A few years back affordability rules for borrowers taking out a mortgage got tighter as a result of the Mortgage Market Review (MMR). Keen to reduce risk, lenders began seeking more information about income and outgoings as well as stress testing the mortgage against changes, such as future income rate rises. The idea is that lenders want to be sure that the debt isn’t going to become unmanageable.
Obviously, the small matter of bringing a human into the world and then, you know, raising it is likely to have an impact on your finances. So how much do you have to reveal?
No, the lender isn’t allowed to ask you whether you’re pregnant as that could fall foul of the Equality Act. However, they can ask you if your financial situation is set to change for any reason.
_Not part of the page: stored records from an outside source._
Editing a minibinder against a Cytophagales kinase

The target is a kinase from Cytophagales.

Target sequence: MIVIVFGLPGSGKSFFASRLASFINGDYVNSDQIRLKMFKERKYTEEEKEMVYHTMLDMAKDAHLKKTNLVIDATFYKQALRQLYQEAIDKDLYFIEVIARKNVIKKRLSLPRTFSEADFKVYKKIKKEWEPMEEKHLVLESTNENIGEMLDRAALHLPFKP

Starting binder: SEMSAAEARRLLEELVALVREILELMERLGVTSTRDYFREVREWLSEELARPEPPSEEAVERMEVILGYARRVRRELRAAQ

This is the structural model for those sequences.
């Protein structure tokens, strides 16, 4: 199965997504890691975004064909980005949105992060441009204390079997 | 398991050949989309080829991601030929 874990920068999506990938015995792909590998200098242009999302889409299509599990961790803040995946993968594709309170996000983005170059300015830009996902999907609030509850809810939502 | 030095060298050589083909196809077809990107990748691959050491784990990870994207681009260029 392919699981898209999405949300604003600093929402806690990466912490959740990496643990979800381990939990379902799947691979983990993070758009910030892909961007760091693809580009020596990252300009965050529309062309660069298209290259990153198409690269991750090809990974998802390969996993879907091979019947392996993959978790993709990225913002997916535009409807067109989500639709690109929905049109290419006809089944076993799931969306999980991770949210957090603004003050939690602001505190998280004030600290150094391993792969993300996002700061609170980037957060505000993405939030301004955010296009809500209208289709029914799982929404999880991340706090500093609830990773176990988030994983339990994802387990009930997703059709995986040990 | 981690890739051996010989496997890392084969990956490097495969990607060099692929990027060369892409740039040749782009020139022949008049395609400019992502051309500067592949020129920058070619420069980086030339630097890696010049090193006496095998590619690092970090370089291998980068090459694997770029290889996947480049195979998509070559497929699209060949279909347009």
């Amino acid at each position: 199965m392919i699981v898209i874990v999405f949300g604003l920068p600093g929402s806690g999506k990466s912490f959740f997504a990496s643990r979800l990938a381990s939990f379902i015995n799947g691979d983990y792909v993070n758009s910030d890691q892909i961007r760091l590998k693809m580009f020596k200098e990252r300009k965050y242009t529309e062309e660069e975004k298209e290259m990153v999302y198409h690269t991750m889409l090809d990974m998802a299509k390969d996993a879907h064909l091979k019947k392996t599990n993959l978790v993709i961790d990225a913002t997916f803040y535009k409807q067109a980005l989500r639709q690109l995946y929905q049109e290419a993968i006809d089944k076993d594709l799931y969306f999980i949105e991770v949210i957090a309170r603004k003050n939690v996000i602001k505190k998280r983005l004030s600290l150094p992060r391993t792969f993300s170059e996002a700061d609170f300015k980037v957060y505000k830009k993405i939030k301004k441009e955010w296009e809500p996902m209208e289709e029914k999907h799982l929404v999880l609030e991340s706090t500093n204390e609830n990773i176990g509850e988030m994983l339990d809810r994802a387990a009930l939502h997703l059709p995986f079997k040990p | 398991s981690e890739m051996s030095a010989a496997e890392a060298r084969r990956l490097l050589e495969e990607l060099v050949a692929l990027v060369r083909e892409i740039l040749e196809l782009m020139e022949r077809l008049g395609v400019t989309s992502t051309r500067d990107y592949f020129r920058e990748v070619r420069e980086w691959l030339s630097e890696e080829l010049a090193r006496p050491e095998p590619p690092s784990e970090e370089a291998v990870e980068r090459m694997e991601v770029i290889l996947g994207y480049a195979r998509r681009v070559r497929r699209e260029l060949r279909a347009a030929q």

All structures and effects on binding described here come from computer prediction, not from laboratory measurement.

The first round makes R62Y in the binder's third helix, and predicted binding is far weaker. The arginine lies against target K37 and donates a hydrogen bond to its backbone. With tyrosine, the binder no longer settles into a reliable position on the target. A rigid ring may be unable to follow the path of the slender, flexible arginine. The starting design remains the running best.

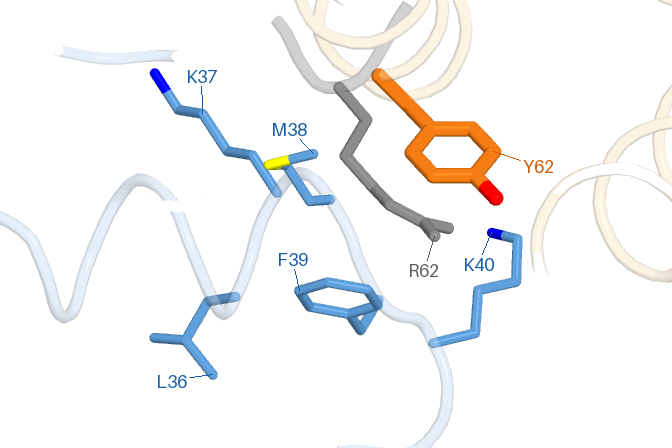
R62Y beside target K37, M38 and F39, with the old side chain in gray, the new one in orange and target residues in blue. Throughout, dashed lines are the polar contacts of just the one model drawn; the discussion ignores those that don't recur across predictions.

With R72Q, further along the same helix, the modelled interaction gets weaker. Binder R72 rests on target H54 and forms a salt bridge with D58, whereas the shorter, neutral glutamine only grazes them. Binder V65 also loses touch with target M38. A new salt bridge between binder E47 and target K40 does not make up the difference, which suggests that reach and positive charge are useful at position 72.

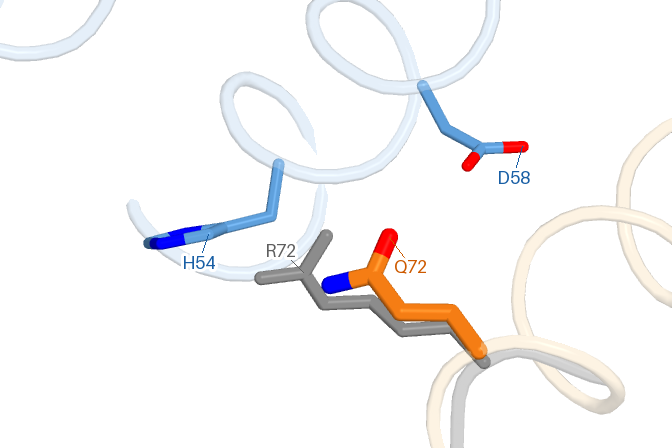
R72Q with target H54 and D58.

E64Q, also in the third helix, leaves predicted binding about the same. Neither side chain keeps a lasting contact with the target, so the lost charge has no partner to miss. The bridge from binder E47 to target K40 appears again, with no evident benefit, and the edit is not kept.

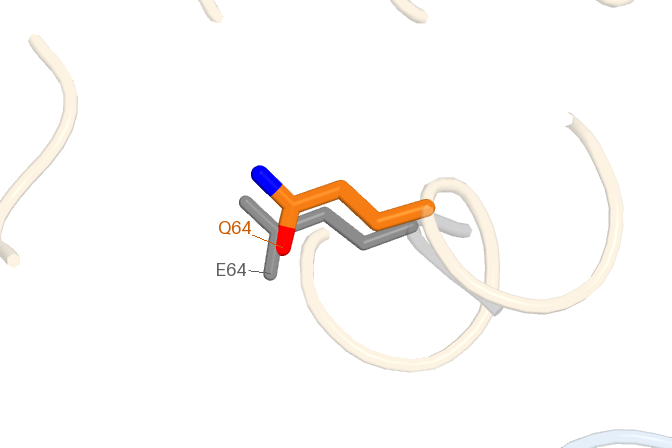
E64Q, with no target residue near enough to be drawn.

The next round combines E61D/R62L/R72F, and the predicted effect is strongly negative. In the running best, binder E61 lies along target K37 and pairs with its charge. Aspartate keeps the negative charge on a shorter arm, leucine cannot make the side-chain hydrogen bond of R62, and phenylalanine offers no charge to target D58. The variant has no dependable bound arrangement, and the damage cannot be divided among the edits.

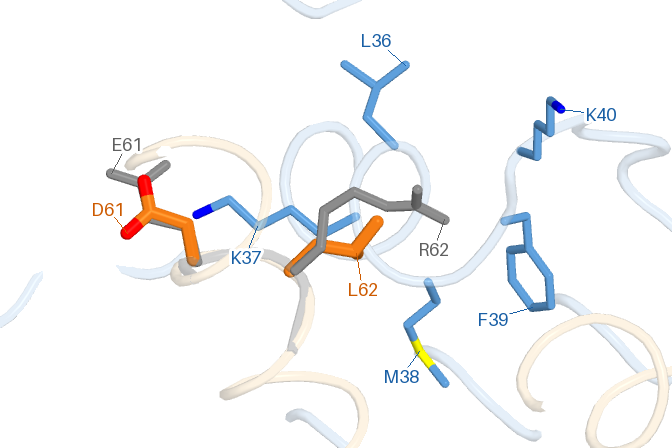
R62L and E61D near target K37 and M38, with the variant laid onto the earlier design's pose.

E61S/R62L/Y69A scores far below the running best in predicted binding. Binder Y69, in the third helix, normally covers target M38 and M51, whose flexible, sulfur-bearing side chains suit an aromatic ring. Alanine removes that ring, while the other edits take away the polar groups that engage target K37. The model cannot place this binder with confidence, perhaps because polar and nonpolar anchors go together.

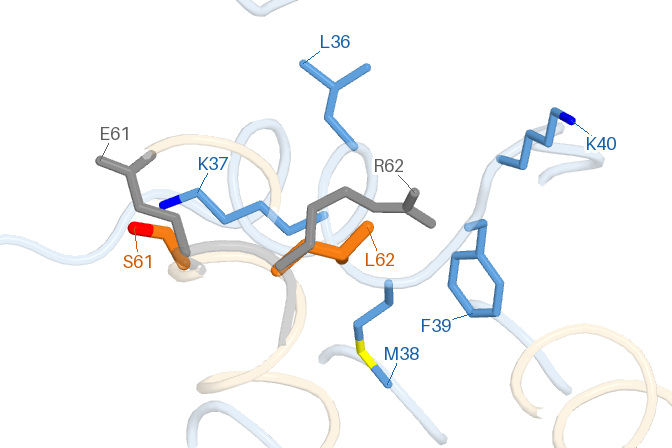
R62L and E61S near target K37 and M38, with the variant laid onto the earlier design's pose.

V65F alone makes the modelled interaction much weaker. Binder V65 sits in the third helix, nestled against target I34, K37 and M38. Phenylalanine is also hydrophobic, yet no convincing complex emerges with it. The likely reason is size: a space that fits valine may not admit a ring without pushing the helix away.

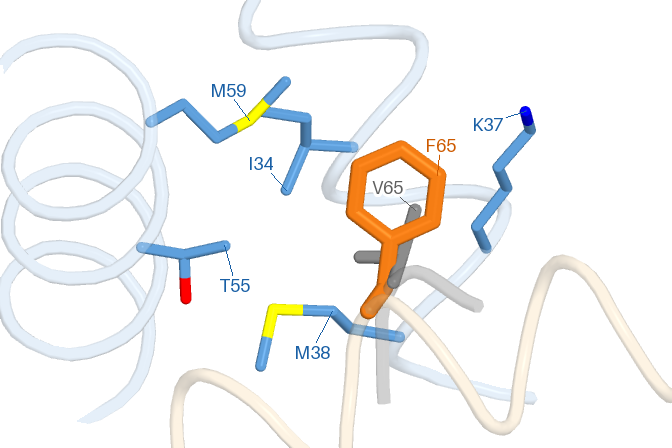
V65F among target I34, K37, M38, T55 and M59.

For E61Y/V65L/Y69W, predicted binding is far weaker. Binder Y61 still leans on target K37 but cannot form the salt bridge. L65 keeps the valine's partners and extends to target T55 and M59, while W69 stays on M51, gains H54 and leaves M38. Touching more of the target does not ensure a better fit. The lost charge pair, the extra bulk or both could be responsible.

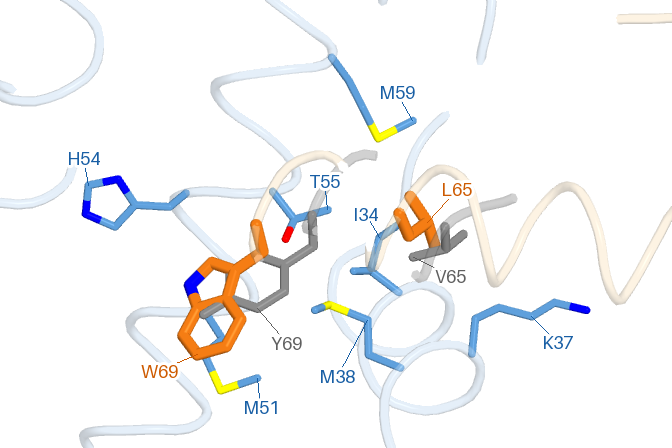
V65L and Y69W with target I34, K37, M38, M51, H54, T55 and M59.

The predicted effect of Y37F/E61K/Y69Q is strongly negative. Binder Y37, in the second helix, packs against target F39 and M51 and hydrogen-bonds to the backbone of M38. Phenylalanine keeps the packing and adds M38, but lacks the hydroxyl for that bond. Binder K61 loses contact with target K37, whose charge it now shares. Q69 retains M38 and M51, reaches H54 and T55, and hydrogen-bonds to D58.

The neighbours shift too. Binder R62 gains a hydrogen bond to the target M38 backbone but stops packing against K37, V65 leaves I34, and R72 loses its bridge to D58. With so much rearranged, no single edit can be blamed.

The whole purpose of the lender’s affordability assessment is, as the name suggests, to find out whether you can afford the mortgage. If you’re taking out a mortgage based on what you can afford with you and your partner both in full time work and you know full well you’re not going to be returning to work after the baby is born or are likely to have very expensive childcare costs, you’re doing yourself a disservice by not revealing this. Essentially the lender will be offering you a mortgage that you can’t afford.
If you have savings and know you will be able to cover the mortgage for the period you’re out of work, you could make that clear in your mortgage application. Or, ahem, keep the pregnancy private – so long as you’re not meeting the lender or broker eight months in and the size of a baby hippo (just me?)
Even if you can manage the mortgage during maternity and paternity leave, it’s worth thinking now about what your income will look like after the baby is born; will you return full time or part time work? What are the childcare costs? How will you manage the repayments at that time?
Yes, some lenders will ask that you provide confirmation from your employer that you’ll be going back to work.
If you already have a mortgage and you’re looking for a new deal, you could avoid going into the pregnancy issue at all by opting for a product transfer. This means you stay with the same lender but move on to a new product and generally very few questions are asked. But the choice of deals might not be as good as if you shopped around all lenders so you might not get as good a rate.
In theory, if you’re not completely truthful in your mortgage application, your lender could repossess the property. However, this is a really drastic step to take and if you’re managing the mortgage repayments, it’s highly unlikely. Plus, who is to say you were aware you were pregnant when you filled out the application (a woman in Iowa gave birth to twins and didn’t even know she was pregnant – it happens!)
If you think your lender treated you unfairly because you’re pregnant you should file a complaint. It should be dealt with by the lender itself but if not you can complain to the Financial Ombudsman Service (FOS).